The only way of having my shutdown code executed seems to be to place it in
my plugin's finalize() method, AND ensuring that the finalizers be called on
exit by placing somewhere in the initialization code the (deprecated) call
System.runFinalizersOnExit(true) .
Enzo
----- Original Message -----
From: "Enzo Michelangeli" <[EMAIL PROTECTED]>
To: <[email protected]>
Sent: Tuesday, June 05, 2007 10:20 AM
Subject: Loading mechnism of plugin classes and singleton objects
I have a question about the loading mechanism of plugin classes. I'm
working with a custom URLFilter, and I need a singleton object loaded and
initialized by the first instance of the URLFilter, and shared by other
instances (e.g., instantiated by other threads).
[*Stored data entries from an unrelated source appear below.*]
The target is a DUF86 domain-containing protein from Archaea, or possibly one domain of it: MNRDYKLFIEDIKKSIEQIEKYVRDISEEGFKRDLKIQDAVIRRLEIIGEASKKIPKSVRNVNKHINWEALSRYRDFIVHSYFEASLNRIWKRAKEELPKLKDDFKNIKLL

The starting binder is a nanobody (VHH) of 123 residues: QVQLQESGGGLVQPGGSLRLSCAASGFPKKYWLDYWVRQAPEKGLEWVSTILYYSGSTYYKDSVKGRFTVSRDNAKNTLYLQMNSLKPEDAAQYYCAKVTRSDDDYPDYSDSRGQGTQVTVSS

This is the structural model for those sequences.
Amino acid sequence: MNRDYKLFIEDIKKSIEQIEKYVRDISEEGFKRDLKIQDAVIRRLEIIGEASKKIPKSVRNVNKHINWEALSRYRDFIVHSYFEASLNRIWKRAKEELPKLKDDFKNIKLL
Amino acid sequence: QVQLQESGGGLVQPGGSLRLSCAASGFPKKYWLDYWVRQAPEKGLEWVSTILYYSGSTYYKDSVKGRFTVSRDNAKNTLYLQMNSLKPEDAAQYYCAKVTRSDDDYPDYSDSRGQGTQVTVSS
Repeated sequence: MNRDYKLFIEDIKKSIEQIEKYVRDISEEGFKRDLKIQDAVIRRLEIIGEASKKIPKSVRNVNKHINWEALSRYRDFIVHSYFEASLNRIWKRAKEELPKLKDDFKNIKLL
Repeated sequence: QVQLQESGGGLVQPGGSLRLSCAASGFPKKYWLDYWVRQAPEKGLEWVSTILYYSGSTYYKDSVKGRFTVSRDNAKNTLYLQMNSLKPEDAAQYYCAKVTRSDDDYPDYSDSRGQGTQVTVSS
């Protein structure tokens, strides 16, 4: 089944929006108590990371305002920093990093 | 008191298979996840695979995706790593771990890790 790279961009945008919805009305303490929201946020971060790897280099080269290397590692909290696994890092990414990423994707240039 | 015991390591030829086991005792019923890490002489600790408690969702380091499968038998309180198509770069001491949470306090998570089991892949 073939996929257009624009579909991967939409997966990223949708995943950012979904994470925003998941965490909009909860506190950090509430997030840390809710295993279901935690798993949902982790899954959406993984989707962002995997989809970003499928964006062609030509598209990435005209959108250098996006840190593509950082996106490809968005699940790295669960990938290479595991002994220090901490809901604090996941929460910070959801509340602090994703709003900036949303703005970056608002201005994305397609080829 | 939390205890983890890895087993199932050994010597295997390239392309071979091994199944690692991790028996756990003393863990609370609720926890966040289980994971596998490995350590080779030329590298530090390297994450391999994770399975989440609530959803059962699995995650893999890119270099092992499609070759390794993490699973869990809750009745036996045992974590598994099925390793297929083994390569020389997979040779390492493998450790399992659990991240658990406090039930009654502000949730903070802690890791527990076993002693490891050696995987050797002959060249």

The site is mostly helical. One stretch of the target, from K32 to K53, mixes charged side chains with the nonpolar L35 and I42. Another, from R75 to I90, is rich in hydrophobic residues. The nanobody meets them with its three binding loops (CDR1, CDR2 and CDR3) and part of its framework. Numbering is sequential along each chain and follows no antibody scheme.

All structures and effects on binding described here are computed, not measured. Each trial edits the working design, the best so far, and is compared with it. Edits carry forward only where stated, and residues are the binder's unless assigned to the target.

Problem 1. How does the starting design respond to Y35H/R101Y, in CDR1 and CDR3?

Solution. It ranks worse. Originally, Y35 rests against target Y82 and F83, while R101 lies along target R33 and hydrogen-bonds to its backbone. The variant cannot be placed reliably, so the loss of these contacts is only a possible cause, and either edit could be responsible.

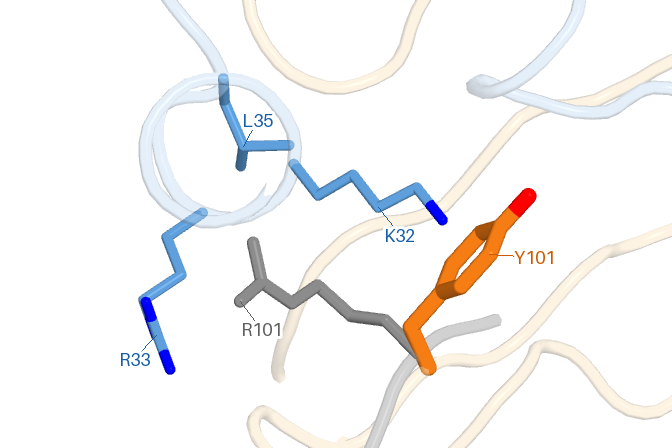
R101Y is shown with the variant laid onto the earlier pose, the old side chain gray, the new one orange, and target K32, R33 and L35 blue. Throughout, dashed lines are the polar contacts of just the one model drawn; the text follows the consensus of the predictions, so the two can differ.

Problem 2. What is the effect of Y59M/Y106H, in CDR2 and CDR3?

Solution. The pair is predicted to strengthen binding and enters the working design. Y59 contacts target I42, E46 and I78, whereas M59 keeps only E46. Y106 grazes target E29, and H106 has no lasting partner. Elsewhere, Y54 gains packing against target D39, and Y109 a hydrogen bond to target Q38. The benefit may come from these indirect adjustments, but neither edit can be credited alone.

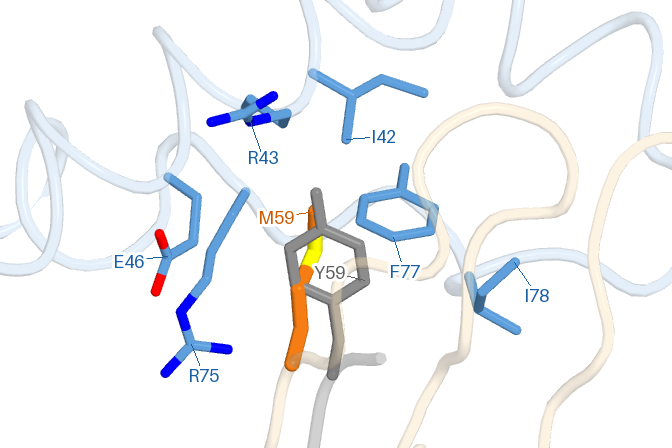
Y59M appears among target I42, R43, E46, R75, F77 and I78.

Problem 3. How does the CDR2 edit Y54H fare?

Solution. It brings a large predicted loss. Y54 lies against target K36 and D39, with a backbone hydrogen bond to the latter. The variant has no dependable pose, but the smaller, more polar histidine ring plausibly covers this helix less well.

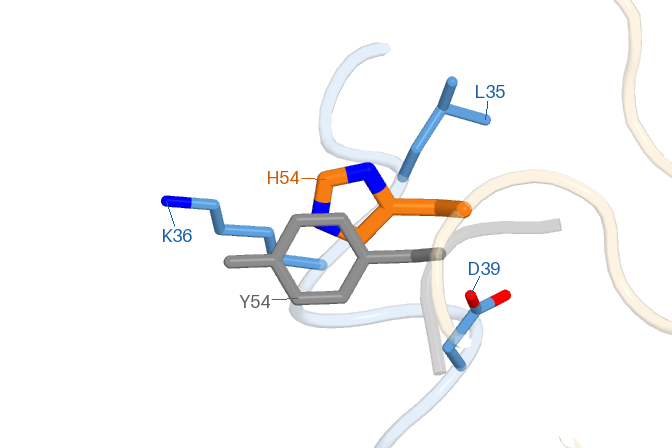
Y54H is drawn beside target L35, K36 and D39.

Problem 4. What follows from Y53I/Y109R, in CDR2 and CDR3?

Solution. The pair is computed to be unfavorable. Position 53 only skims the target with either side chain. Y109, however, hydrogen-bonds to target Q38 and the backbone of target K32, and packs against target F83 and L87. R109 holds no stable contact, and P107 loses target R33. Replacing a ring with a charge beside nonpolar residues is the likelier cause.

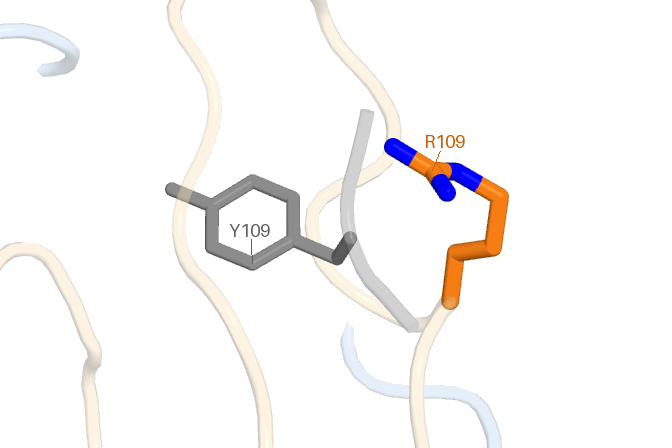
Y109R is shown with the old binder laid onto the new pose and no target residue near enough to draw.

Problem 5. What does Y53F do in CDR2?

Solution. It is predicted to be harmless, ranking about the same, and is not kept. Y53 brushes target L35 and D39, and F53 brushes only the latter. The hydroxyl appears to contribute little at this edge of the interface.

I was assuming that the
URLFilter class was being loaded only once even when the filter is used by
multiple threads, so I tried to use a static member variable of my
URLFilter class to hold a reference to the object to be shared: but it
appears that the supposed singleton, actually, isn't, because the method
responsible for its instantiation finds the static field initialized to
null. So: are URLFilter classes loaded multiple times by their classloader
in Nutch? The wiki page at
http://wiki.apache.org/nutch/WhichTechnicalConceptsAreBehindTheNutchPluginSystem
seems to suggest otherwise:
Until Nutch runtime, only one instance of such a plugin
class is alive in the Java virtual machine.
(By the way, what does "Until Nutch runtime" mean here? Before Nutch
runtime, no class whatsoever is supposed to be alive in the JVM, is it?)